Mon livre de chevet.

Mon livre tout court.

J’ai tellement lu ce roman édité sous le pseudo de Richard Bachman ! Et quand je vois l’état de ma troisième copie de poche de Marche ou crève, je suis persuadé que ce ne sera pas la dernière. Même si je ne l’ai plus lu depuis 3 ou 4 ans, cela compense avec les fois où je l’ai lu 2 fois d’affilée.

Alors pourquoi ?

Il est vrai que ce livre est loin d’être un best-seller, écrit correctement mais sans plus par un Stephen King qui souhaitait savoir si ces romans se vendaient pour leur contenu ou pour son nom. Sorti en 1979, il n’a pas reçu le succès qu’il méritait et ce n’est qu’en 1985 que ce livre explose à la vente une fois la supercherie Richard Bachman découverte. Pourtant la raison semble simple : l’histoire met en scène un adolescent de 16 ans, âge auquel j’ai découvert ce livre. Certainement une identification à ce héros dont je ne comprends pas encore aujourd’hui la décision de s’être inscrit à la longue marche (The long walk, titre original de Marche ou crève).

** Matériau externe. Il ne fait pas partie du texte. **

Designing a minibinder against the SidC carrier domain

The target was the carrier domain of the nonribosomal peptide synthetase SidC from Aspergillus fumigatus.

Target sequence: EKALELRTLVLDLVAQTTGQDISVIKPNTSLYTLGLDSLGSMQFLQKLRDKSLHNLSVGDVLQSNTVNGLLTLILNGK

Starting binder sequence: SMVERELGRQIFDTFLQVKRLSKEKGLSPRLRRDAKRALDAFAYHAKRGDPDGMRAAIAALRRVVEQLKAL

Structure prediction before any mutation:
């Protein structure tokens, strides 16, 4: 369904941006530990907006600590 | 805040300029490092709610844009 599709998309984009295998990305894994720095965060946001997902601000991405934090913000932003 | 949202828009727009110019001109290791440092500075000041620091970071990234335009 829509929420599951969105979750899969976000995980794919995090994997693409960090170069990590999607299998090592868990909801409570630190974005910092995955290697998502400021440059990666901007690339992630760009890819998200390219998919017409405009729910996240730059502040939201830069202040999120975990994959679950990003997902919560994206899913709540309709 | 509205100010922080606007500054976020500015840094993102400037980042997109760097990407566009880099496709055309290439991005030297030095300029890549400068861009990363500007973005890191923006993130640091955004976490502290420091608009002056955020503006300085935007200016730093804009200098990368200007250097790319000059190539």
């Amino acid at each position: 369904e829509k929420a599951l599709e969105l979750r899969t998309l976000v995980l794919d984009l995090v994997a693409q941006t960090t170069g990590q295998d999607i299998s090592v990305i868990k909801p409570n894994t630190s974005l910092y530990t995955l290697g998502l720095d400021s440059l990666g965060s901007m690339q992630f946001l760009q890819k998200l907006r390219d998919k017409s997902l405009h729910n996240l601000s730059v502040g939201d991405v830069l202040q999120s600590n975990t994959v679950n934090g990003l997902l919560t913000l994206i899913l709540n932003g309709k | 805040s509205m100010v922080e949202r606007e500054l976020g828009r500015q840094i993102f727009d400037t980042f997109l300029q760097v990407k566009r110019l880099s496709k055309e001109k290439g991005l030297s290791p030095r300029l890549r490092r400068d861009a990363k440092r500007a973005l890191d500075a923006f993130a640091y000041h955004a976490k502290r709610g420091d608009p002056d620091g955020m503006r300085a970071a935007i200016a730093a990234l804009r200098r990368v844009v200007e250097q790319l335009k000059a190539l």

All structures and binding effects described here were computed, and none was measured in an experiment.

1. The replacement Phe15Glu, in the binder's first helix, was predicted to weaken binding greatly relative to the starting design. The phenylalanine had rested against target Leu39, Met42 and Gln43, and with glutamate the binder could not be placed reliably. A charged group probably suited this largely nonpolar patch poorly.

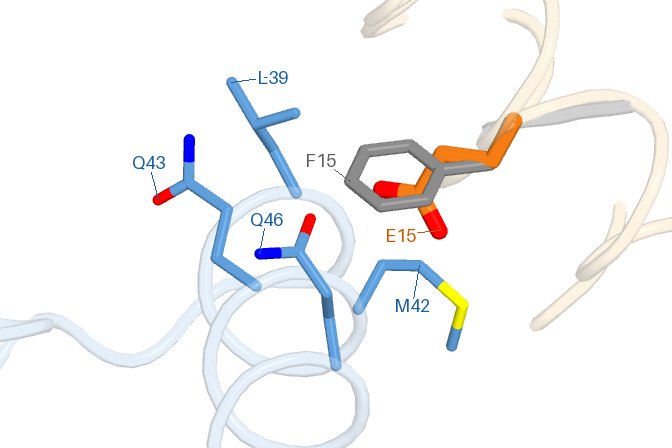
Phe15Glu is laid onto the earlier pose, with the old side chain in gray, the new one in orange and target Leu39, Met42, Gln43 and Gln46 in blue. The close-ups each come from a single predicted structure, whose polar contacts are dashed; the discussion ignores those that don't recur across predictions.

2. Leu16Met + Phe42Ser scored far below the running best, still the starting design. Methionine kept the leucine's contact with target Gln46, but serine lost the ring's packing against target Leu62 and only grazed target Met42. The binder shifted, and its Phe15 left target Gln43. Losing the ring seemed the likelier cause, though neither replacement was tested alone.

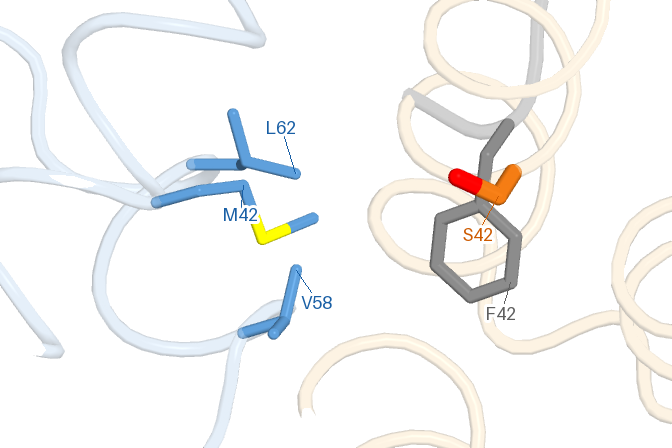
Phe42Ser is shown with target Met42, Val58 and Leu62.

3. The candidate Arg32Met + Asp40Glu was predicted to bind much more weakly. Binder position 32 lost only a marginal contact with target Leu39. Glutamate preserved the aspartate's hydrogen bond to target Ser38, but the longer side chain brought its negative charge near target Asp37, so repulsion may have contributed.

Le livre démarre sur une mère qui amène son ainé, Ray Garraty, adolescent qui a été sélectionné pour la longue marche, au lieu de rendez-vous pour le départ de cette épreuve où il rejoint les 99 autres participants. Et on est directement plongé dans le vif du sujet. Les 100 marcheurs vont devoir parcourir la plus grande distance possible sans jamais passer en dessous de 6,5 km/h en vitesse de marche. Si cela se produit, ils reçoivent un avertissement par minutes passées sous cette barre. Il faut ensuite marcher une heure à la bonne vitesse pour se débarrasser de son avertissement. On peut recevoir un second puis un troisième avertissement durant la longue marche, mais pas de quatrième. Au quatrième, on reçoit son ticket : une balle dans la tête. Le gagnant est donc le dernier en vie.

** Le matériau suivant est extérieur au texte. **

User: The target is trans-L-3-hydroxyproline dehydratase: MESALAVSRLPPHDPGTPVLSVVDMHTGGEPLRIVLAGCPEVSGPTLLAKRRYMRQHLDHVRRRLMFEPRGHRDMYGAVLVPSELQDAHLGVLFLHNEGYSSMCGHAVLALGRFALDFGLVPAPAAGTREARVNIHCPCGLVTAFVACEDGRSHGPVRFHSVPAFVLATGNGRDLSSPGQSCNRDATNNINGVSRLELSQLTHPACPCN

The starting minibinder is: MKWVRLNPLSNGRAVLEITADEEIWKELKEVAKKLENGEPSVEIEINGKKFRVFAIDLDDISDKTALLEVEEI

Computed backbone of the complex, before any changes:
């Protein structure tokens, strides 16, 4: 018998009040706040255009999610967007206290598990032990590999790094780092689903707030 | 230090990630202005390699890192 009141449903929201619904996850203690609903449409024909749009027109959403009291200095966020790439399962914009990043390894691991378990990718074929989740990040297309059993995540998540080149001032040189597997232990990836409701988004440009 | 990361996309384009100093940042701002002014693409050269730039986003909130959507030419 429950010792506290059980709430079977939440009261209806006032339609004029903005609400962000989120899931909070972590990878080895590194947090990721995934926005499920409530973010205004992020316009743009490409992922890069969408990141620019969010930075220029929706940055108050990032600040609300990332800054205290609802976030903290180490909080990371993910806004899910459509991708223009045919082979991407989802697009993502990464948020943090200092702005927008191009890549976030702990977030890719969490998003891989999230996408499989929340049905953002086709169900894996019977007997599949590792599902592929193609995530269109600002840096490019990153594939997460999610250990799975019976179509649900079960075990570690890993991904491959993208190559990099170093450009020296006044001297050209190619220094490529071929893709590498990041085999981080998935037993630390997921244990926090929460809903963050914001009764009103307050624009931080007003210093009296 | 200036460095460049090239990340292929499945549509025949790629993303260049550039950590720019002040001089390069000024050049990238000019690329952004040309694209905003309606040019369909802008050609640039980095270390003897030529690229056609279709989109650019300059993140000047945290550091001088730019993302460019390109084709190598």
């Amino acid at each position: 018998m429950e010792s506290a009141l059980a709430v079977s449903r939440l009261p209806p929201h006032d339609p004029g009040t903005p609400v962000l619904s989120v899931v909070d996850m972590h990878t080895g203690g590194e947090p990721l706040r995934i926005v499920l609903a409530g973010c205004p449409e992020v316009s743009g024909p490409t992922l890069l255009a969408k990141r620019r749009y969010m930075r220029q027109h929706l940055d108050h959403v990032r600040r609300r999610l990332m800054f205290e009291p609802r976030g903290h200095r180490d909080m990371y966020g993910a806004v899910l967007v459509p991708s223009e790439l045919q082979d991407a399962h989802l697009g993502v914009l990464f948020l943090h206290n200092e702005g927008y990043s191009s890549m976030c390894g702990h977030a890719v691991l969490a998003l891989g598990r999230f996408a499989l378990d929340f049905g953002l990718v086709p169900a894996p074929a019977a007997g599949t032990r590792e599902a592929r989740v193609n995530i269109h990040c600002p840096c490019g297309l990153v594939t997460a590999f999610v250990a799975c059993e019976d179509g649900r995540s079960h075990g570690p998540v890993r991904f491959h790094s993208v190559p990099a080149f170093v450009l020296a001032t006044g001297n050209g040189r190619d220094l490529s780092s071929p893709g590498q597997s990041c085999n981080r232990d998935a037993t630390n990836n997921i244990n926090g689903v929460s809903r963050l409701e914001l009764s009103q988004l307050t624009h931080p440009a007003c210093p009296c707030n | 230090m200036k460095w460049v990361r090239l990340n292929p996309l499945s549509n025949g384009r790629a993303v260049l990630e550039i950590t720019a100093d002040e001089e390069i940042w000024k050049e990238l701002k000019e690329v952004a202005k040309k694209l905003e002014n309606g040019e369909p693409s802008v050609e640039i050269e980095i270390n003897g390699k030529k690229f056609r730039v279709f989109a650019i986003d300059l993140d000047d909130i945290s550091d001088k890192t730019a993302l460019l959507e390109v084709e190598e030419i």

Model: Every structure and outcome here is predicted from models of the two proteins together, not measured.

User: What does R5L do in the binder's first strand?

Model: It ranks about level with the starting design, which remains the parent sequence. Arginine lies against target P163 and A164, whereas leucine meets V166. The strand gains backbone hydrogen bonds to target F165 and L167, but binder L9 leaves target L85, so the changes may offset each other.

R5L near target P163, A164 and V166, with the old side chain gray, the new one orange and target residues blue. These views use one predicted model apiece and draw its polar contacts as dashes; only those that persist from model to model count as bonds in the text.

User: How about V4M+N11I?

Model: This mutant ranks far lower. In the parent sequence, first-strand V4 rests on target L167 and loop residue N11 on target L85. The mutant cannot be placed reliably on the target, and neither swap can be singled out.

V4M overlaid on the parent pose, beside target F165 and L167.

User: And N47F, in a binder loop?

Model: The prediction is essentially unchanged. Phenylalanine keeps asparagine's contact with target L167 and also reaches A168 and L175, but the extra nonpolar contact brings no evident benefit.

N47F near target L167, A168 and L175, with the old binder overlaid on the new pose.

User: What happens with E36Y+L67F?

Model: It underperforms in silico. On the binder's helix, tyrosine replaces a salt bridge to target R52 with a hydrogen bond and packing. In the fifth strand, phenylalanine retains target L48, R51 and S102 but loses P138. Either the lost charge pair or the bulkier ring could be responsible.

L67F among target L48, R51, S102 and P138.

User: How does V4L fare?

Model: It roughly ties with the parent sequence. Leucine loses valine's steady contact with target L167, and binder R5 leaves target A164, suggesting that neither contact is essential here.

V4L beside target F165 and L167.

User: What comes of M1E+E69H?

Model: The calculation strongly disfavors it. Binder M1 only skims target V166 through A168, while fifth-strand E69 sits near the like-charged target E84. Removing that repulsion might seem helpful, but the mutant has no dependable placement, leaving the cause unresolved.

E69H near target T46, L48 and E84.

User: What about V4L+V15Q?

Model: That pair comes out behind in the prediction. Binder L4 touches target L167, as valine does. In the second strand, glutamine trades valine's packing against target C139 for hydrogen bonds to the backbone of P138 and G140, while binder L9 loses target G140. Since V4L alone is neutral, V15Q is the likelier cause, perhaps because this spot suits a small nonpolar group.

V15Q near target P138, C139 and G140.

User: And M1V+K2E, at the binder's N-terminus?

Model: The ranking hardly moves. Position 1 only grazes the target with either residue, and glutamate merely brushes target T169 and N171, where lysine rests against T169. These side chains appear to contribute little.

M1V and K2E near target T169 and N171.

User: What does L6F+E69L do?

A peine une dizaine de pages lues et Garraty, qui a reçu le n°47, commence à marcher. Dans la longue marche, on n’est plus un individu, on est un numéro. Il découvre le petit groupe de marcheurs qui l’entoure, tous rapidement tiraillés entre le désir de survie, de gagner, et la peur de mourir seul. Doivent-ils lier des amitiés vouées à ne durer que 2 ou 3 jours dans le meilleur des cas, voire 2 ou 3 heures pour les premiers à recevoir leur ticket ? C’est là le premier point intéressant du livre, découvrir les personnalités des participants et la raison de chacun d’avoir osé s’inscrire pour le tirage au sort de la longue marche. Tous ont une justification  pour être un marcheur (on peut jusqu’à la veille du départ choisir de ne plus participer), mais la plupart se cache derrière un mensonge qui finit par se désintégrer, aucun secret ne résiste à la longue marche.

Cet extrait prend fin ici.